Im Rahmen der Schadensminiminierung haben Sie Freiräume, die Sie in den entsprechenden Situationen unbedingt ausschöpfen sollten. Das heißt konkret: Ab dem Moment, in dem Sie einen Schaden festgestellt haben, dürfen Sie bis zur Meldung an den Versicherer alles unternehmen, was aus Ihrer Sicht geeignet ist, um den Schaden möglichst klein zu halten – solange Sie sich oder andere nicht damit gefährden.

Nehmen wir "Hygieneschäden", die etwa durch (Ab-)Wasser, Rauch oder austretende Wirkstoffe entstehen, als Beispiel: Eine mögliche Sofortmaßnahme wäre hier, eine Spezialfirma damit zu beauftragen, den Schaden fachgerecht nach DIN-EN ISO 9001 zu beseitigen. Gerade weil das letztlich auch im Sinne der Versicherung ist, kommt diese dann auch für die Kosten auf.

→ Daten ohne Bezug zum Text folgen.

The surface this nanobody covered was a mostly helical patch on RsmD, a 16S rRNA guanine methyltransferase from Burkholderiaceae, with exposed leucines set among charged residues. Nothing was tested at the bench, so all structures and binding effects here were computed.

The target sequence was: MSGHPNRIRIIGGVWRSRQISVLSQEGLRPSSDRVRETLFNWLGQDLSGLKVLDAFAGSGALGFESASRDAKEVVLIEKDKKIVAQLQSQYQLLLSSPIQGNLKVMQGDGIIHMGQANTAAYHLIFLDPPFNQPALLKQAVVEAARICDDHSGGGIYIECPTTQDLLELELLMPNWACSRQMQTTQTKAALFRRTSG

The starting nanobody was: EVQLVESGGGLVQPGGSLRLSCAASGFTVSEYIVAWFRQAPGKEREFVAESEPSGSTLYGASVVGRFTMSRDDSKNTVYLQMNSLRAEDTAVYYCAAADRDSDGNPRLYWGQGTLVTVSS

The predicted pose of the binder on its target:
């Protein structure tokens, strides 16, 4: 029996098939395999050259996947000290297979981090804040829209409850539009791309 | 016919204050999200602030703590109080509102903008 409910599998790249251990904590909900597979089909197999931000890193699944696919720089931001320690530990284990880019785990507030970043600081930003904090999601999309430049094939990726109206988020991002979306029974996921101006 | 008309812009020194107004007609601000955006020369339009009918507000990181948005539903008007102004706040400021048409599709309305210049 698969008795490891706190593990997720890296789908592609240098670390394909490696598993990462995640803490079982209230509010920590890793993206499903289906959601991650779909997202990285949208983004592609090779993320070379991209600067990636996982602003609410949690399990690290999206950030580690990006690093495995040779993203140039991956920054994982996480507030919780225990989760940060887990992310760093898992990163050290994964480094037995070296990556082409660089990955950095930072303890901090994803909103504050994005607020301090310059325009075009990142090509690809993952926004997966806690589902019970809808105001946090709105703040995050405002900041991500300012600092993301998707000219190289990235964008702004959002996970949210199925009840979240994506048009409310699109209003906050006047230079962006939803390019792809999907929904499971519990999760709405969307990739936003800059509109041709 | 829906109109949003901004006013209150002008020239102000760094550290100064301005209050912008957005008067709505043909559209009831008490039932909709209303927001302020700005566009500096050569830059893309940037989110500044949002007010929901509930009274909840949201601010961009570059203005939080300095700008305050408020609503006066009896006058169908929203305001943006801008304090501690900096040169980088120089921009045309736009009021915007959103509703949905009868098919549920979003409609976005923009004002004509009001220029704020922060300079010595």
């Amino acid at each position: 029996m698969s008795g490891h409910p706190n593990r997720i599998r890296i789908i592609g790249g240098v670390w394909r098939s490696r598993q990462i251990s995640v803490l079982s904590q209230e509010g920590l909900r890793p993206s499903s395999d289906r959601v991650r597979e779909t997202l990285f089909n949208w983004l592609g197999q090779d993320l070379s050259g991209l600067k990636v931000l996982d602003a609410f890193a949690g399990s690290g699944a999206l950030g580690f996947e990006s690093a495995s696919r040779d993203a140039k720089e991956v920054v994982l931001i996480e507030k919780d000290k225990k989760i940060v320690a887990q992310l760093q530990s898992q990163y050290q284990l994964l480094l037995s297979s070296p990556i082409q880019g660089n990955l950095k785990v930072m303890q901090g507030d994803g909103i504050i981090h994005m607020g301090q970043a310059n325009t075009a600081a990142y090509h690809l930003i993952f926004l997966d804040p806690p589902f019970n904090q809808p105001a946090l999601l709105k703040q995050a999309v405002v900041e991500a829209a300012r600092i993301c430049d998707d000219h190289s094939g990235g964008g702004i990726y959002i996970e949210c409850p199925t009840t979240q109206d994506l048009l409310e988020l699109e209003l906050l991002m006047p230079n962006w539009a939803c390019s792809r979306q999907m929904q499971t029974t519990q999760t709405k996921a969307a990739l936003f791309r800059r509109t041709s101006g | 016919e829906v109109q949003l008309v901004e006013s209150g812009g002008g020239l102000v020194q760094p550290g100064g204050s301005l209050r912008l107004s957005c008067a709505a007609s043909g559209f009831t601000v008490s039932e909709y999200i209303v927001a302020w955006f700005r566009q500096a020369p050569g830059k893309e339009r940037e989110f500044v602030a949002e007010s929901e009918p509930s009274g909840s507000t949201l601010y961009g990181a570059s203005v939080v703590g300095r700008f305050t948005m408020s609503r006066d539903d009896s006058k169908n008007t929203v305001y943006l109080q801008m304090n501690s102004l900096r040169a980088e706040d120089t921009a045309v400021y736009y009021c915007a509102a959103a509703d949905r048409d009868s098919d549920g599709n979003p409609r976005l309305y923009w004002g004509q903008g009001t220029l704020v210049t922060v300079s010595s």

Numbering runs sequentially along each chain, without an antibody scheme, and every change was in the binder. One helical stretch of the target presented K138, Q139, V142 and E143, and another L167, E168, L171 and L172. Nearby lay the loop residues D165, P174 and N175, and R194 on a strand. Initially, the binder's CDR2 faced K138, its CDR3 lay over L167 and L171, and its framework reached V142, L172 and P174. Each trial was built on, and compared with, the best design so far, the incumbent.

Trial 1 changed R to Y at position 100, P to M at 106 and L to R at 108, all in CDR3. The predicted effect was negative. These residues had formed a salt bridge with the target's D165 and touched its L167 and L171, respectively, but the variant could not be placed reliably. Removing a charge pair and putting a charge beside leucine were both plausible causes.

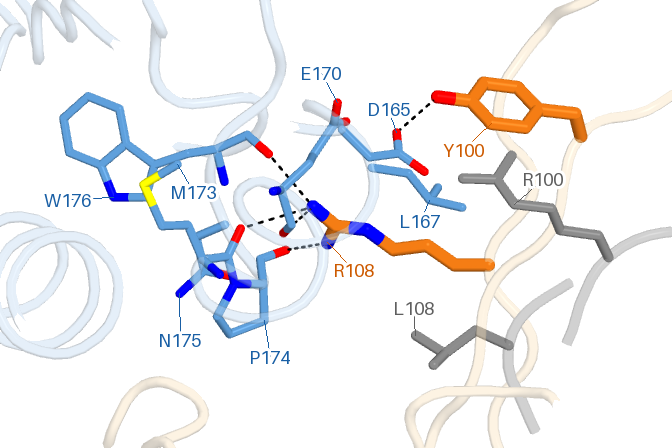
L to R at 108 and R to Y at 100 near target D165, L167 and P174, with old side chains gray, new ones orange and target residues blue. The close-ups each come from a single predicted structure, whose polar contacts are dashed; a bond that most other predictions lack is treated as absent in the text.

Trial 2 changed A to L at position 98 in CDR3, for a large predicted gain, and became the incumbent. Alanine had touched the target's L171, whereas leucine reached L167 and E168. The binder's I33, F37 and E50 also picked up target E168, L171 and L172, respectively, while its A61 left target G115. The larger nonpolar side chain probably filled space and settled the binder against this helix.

Und noch ein Extrembeispiel: Wer einen kleinen Brand mit einem Pulverlöscher bekämpft, weil er das aus Unwissenheit für die beste Gegenmaßnahme hält, und durch das Pulver einen Großschaden verursacht, genießt trotzdem vollen Versicherungsschutz – welcher dann den zusätzlich verursachten Schaden einschließt.

Exkurs: Laut Berufsgenossenschaft für Gesundheitsdienst und Wohlfahrtspflege (BGW) müssen Apotheken für den Fall eines Gasbrandes zwar einen Pulverlöscher vorhalten. Alle anderen Brände sollten Sie aber mit einem CO2-Löscher bekämpfen.

Tatort Apotheke

Resultiert der Schaden aus einer Straftat – also aus (versuchtem) Einbruch, Raub, Diebstahl oder Vandalismus – bzw. aus einem Brand, müssen Sie ihn immer auch sofort der Polizei anzeigen. Nicht zuletzt, weil die Versicherung später das entsprechende Aktenzeichen anfordern wird.

Weiterhin verlangen die meisten Versicherer in solchen Fällen, dass der Tatort – sofern ohne Gefahr möglich – unverändert bleibt, bis ihn ein Sachverständiger begutachtet hat. Das kann übrigens gerade dann eine nicht akzeptable Obliegenheit für Apotheken sein, wenn es den rigiden Hygieneanforderungen aus dem Apothekenrecht widerspricht.

Zum Weiterlesen

Jeinsen, M., Beckert, H.: Versicherungen für Apotheken, Deutscher Apotheker Verlag: Stuttgart (erscheint am 10.12.2020)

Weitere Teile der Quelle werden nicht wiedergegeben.